Problem to solve:
Which lines of the data contain the string "response"? Copy every one.
BEGIN Dataset records
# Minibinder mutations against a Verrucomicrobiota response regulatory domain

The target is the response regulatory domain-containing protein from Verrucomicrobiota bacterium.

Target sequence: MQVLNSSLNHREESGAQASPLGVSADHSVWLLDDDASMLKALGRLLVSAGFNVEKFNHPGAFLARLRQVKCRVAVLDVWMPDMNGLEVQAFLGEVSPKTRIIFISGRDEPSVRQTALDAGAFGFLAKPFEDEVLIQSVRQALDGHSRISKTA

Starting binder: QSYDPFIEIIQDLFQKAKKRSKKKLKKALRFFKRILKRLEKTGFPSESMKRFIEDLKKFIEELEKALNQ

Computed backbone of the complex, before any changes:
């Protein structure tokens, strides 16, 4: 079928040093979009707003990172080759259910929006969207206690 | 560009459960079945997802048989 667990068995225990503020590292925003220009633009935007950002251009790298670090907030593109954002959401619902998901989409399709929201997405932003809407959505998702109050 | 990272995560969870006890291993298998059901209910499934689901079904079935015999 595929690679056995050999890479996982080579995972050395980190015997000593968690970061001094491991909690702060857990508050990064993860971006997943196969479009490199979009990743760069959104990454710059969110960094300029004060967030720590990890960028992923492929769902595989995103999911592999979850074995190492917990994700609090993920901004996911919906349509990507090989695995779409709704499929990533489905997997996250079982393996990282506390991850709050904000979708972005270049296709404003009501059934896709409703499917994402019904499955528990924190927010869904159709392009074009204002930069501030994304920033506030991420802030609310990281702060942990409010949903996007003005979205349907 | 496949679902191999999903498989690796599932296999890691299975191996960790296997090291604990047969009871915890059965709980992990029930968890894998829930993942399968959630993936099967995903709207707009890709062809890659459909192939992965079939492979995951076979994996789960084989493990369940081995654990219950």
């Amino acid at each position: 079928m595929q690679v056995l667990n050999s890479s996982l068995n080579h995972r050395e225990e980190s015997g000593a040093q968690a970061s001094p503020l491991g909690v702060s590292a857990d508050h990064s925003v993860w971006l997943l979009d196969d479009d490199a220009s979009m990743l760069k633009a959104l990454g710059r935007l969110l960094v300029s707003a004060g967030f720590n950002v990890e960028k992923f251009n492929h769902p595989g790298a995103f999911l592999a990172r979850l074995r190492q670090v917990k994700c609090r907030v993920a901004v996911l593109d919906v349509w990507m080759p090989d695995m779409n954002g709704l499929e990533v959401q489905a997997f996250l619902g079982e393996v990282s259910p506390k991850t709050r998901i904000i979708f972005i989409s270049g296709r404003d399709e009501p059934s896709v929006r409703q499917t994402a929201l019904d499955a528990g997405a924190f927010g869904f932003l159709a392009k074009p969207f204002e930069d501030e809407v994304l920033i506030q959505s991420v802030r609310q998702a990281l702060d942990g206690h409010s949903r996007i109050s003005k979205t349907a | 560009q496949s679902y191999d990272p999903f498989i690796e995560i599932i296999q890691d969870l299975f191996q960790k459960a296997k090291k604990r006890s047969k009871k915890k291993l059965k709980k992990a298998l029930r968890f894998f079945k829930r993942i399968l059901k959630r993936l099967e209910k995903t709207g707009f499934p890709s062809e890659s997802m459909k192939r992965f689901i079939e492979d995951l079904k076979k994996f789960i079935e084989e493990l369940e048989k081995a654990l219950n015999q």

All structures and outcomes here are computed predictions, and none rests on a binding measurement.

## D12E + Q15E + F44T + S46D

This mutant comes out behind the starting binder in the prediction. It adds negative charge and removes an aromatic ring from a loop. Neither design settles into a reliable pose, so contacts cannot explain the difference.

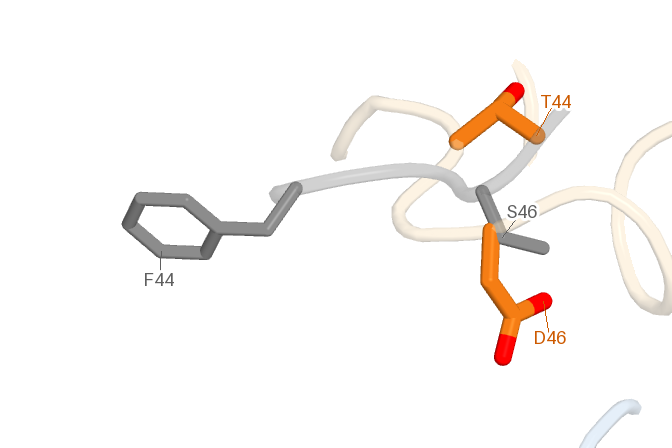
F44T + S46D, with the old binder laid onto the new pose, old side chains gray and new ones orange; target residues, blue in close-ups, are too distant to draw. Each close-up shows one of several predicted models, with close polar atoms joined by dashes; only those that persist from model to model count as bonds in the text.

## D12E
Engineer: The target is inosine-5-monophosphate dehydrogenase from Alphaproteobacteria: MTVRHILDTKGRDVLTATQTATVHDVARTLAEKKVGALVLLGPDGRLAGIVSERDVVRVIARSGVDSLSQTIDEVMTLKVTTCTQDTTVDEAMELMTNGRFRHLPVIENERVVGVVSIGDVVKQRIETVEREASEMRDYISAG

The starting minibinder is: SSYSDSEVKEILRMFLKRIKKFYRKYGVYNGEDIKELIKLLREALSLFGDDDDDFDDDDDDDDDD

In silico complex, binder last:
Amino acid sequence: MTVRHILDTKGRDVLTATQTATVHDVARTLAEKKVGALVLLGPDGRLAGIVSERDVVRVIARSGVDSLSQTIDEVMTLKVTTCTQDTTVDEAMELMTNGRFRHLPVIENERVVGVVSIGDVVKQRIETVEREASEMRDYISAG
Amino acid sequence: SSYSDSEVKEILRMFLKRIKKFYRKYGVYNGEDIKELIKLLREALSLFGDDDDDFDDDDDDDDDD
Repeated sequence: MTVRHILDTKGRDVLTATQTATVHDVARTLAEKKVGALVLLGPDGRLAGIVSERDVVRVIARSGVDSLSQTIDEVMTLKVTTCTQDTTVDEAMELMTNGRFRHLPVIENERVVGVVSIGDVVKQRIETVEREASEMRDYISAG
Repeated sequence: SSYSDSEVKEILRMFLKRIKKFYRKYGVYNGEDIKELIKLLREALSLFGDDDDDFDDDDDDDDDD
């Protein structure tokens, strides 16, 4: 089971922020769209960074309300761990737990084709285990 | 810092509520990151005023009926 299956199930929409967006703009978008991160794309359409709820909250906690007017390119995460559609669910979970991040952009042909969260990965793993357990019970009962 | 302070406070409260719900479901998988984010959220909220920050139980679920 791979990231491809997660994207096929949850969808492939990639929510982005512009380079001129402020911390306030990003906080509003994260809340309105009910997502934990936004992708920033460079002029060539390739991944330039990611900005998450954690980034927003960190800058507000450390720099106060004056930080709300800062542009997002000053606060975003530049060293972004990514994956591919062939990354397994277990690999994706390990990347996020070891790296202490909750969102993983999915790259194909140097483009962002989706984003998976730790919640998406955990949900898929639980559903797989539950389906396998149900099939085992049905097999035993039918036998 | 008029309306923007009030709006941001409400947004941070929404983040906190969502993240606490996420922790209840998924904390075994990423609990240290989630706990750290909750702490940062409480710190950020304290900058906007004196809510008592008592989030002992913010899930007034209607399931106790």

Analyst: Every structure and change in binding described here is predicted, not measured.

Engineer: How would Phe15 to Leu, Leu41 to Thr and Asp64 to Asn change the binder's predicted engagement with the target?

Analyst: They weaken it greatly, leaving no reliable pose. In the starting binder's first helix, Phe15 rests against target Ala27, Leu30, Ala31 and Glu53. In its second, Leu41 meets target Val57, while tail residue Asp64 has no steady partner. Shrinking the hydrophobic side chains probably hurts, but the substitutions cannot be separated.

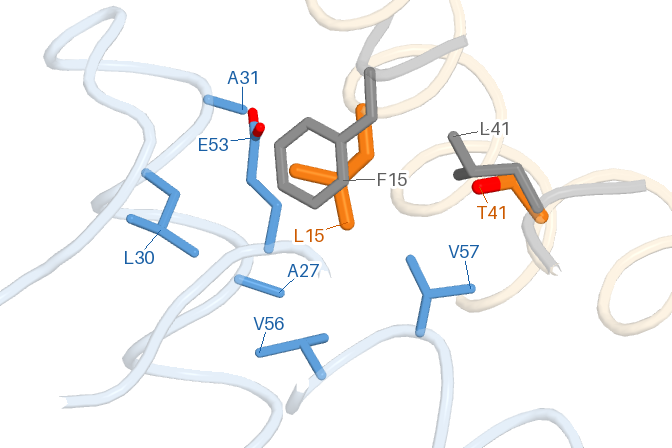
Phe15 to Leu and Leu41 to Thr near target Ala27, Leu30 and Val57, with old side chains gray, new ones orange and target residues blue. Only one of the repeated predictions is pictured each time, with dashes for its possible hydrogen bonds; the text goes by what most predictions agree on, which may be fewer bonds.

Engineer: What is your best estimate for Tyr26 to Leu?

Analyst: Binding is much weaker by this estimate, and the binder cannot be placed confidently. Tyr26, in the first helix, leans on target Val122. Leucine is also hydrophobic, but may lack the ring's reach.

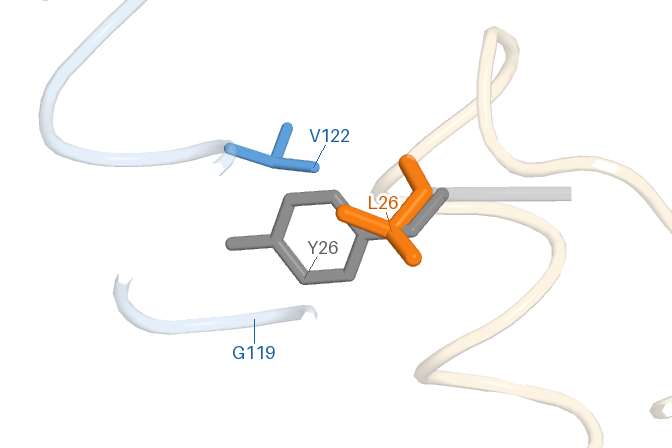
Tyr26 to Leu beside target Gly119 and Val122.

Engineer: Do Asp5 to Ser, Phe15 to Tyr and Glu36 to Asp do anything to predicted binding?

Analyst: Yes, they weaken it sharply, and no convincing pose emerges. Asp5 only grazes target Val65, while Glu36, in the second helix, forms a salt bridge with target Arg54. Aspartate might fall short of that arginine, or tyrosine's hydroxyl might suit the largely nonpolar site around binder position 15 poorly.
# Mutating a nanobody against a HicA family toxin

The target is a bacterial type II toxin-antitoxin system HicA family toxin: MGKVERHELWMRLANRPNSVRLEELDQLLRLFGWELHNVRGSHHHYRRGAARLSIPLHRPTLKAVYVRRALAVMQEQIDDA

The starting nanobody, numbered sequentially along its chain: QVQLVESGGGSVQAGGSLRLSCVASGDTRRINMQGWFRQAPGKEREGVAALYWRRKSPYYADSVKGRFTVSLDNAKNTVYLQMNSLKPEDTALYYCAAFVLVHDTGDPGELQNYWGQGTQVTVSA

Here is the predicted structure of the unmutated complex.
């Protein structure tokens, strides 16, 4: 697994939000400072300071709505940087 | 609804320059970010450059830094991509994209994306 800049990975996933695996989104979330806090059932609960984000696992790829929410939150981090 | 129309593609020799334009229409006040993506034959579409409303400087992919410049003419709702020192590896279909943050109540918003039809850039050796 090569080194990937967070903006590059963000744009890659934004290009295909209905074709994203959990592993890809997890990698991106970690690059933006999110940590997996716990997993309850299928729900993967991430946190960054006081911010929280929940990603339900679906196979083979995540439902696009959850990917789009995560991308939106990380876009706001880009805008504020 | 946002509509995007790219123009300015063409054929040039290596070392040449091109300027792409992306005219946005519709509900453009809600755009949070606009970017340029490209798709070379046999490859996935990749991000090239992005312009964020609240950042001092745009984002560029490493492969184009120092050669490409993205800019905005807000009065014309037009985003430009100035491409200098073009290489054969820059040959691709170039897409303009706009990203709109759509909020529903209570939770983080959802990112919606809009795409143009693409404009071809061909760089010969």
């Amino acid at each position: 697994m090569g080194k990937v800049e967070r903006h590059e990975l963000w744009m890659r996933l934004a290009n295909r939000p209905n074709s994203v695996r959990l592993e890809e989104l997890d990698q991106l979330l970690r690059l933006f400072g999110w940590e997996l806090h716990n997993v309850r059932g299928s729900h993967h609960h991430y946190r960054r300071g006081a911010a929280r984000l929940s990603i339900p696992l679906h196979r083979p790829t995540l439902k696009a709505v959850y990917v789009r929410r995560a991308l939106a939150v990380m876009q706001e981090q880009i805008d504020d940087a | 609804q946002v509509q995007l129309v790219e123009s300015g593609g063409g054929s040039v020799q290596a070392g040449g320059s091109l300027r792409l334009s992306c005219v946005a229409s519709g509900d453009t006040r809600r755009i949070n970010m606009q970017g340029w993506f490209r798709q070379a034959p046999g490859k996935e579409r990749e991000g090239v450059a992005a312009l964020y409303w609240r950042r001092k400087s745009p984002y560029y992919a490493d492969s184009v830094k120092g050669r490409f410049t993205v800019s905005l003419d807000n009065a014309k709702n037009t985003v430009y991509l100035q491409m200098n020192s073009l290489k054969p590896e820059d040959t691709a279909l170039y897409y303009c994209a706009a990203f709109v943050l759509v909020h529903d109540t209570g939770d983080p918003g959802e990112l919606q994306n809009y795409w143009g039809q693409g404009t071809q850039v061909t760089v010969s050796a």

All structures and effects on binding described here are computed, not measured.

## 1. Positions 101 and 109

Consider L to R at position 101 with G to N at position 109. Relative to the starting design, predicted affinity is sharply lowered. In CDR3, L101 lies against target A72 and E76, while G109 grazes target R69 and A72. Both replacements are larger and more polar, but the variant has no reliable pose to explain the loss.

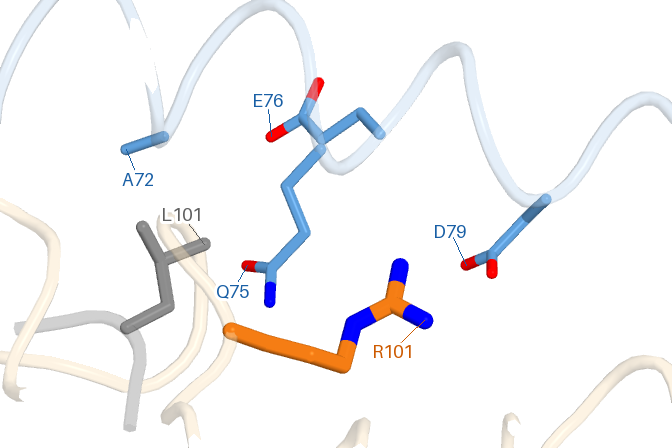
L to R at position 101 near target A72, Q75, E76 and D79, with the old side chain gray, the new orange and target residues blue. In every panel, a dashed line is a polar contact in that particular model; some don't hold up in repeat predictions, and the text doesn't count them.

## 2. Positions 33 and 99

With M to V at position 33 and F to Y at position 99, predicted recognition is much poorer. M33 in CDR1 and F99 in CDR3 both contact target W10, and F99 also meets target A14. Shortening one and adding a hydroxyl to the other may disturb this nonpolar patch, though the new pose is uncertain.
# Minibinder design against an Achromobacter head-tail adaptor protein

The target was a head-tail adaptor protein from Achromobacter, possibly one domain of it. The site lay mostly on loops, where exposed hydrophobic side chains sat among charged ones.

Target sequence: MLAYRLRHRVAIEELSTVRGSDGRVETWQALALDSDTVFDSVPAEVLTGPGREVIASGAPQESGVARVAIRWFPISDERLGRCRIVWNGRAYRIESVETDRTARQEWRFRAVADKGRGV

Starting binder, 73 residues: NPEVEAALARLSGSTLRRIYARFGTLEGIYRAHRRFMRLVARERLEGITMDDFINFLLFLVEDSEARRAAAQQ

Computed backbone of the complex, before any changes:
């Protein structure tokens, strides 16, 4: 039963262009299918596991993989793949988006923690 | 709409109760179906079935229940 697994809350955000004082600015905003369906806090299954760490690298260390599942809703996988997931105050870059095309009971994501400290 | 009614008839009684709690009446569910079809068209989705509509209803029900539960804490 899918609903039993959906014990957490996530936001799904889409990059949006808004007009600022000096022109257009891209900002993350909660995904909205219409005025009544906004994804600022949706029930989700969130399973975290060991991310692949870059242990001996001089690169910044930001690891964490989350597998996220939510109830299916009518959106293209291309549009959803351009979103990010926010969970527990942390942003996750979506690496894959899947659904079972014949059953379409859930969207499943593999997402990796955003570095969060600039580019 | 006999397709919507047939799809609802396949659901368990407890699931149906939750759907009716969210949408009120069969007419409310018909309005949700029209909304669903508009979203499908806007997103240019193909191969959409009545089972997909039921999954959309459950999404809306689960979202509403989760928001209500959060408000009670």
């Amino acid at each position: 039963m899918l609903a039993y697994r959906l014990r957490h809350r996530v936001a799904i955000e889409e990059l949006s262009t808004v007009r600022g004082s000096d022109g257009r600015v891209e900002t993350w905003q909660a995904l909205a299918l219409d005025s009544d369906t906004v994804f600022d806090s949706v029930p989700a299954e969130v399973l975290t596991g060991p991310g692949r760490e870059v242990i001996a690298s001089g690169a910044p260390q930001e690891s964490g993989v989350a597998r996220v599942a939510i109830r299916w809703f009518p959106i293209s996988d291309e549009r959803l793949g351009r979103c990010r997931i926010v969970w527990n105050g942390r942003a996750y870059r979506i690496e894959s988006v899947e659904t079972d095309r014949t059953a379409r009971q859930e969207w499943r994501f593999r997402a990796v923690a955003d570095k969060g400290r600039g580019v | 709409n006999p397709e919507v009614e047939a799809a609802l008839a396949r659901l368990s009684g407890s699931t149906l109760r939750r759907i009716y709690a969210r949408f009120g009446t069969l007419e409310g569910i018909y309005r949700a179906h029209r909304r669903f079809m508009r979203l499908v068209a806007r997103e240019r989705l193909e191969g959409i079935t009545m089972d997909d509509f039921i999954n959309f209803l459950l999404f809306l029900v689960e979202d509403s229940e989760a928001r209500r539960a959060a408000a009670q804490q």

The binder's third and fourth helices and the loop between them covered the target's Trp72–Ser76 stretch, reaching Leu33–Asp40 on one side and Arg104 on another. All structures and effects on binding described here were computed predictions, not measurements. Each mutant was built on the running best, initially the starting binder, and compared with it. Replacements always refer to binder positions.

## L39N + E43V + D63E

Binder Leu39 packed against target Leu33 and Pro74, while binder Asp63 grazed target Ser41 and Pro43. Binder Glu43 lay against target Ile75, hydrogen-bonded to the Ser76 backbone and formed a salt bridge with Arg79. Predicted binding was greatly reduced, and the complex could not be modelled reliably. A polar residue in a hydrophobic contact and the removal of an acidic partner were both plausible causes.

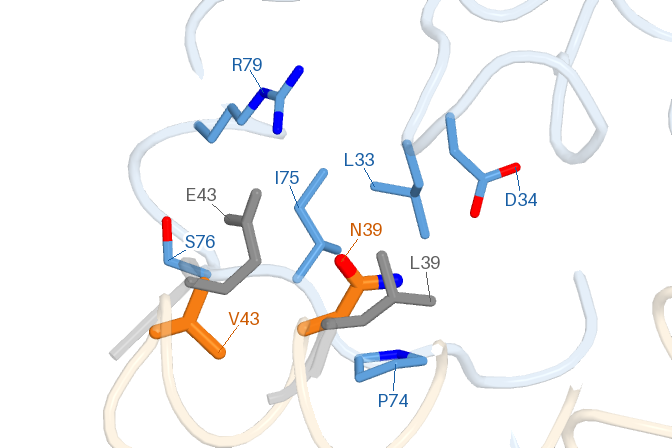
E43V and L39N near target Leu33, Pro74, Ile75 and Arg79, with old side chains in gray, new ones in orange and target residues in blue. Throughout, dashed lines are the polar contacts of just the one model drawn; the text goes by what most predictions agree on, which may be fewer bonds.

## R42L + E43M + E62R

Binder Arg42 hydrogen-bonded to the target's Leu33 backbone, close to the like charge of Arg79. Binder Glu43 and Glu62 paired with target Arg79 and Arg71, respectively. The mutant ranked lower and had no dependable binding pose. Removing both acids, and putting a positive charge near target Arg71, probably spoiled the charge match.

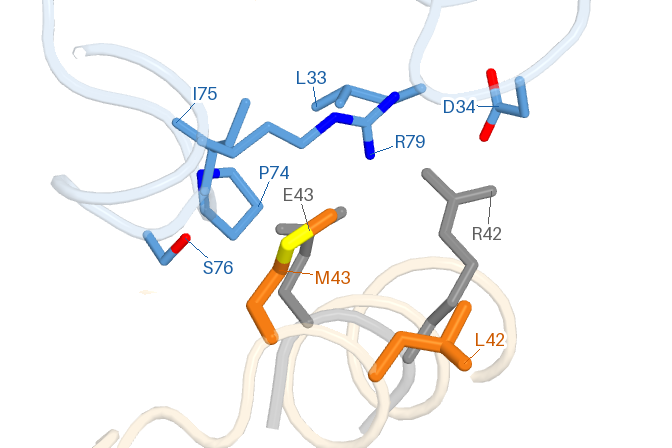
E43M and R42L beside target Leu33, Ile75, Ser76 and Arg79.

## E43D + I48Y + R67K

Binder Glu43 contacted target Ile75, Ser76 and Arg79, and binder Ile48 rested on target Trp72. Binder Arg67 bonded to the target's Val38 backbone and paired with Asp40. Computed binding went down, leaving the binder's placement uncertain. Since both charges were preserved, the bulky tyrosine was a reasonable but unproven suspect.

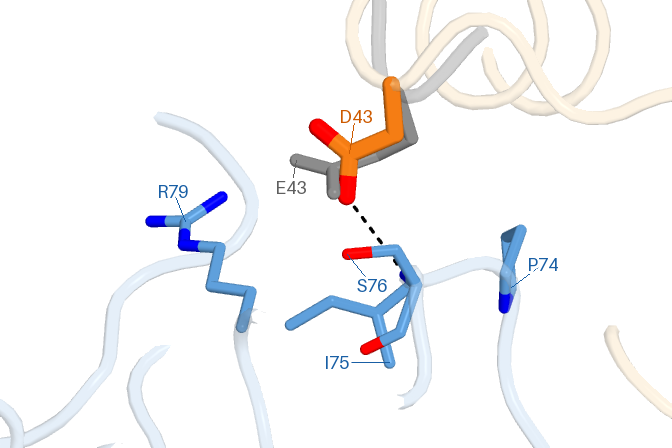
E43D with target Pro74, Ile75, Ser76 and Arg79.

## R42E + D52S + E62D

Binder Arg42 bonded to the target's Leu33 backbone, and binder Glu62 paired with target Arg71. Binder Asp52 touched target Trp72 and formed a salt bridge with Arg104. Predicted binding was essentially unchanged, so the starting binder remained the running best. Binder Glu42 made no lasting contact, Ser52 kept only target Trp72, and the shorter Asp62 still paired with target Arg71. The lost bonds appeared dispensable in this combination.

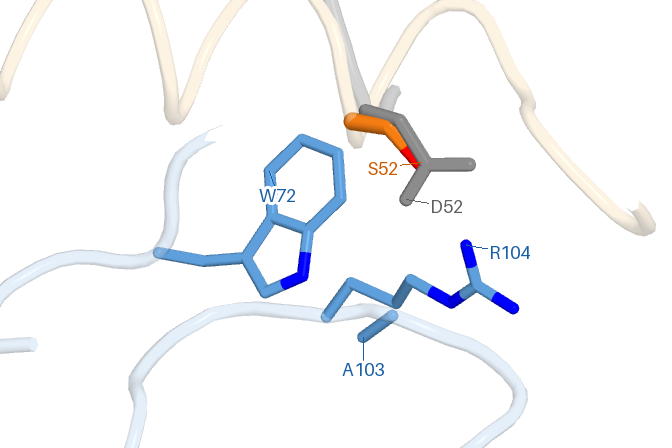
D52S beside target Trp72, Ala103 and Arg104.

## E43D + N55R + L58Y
END Dataset records
Task solution:
# Minibinder mutations against a Verrucomicrobiota response regulatory domain
The target is the response regulatory domain-containing protein from Verrucomicrobiota bacterium.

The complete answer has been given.